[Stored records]
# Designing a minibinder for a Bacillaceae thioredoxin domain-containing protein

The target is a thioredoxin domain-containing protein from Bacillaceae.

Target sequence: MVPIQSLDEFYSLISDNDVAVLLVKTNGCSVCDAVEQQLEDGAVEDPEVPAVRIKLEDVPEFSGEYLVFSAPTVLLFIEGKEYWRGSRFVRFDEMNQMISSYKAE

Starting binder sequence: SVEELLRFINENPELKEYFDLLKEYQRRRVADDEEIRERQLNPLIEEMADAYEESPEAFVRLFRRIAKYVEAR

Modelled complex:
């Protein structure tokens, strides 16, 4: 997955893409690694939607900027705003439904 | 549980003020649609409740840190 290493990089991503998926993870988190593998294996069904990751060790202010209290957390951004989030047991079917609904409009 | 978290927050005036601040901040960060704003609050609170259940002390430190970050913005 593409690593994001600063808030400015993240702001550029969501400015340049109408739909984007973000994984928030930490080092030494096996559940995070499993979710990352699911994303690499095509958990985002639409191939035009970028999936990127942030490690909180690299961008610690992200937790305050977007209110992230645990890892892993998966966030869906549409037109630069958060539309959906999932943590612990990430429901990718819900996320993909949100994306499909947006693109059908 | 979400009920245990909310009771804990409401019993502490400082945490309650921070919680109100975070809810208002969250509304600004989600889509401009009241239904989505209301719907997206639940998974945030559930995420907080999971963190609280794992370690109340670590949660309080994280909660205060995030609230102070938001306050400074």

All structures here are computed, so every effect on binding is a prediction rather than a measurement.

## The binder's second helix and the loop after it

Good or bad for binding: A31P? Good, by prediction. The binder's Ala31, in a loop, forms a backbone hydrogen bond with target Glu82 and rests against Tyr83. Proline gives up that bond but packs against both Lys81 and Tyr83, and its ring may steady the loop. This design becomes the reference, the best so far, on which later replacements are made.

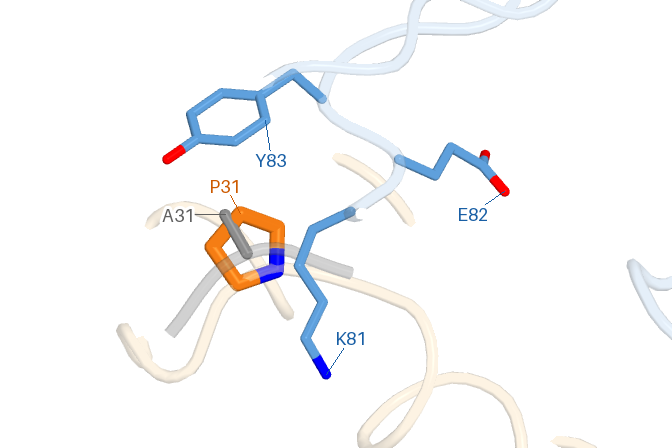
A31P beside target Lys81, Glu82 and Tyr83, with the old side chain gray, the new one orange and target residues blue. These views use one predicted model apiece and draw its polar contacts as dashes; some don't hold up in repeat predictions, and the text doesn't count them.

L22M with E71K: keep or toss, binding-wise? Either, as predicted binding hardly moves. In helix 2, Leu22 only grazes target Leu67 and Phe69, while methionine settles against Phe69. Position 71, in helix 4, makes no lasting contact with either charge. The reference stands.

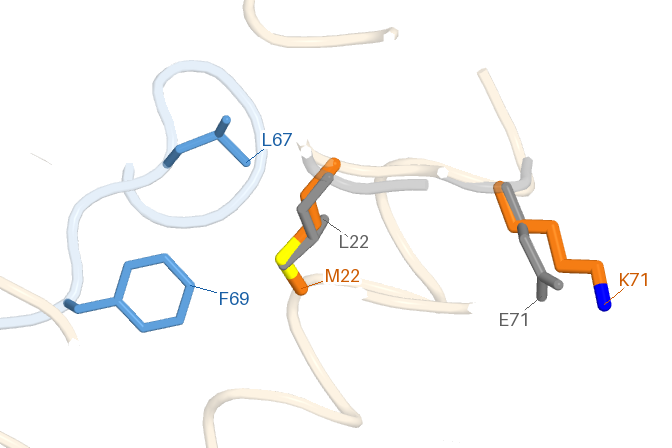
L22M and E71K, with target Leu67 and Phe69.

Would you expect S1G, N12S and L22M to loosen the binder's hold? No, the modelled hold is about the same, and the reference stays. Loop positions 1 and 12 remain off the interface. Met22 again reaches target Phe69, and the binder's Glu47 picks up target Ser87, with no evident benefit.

YOUR ASSIGNMENT:
Return the stretch of data that begins with the line showing "L22M with E71K: keep" and goes on through the line showing "L22M and E71K, with target Leu67 and Phe69.", exactly, with pictures removed.

RESULT OF THIS TASK:
L22M with E71K: keep or toss, binding-wise? Either, as predicted binding hardly moves. In helix 2, Leu22 only grazes target Leu67 and Phe69, while methionine settles against Phe69. Position 71, in helix 4, makes no lasting contact with either charge. The reference stands.

L22M and E71K, with target Leu67 and Phe69.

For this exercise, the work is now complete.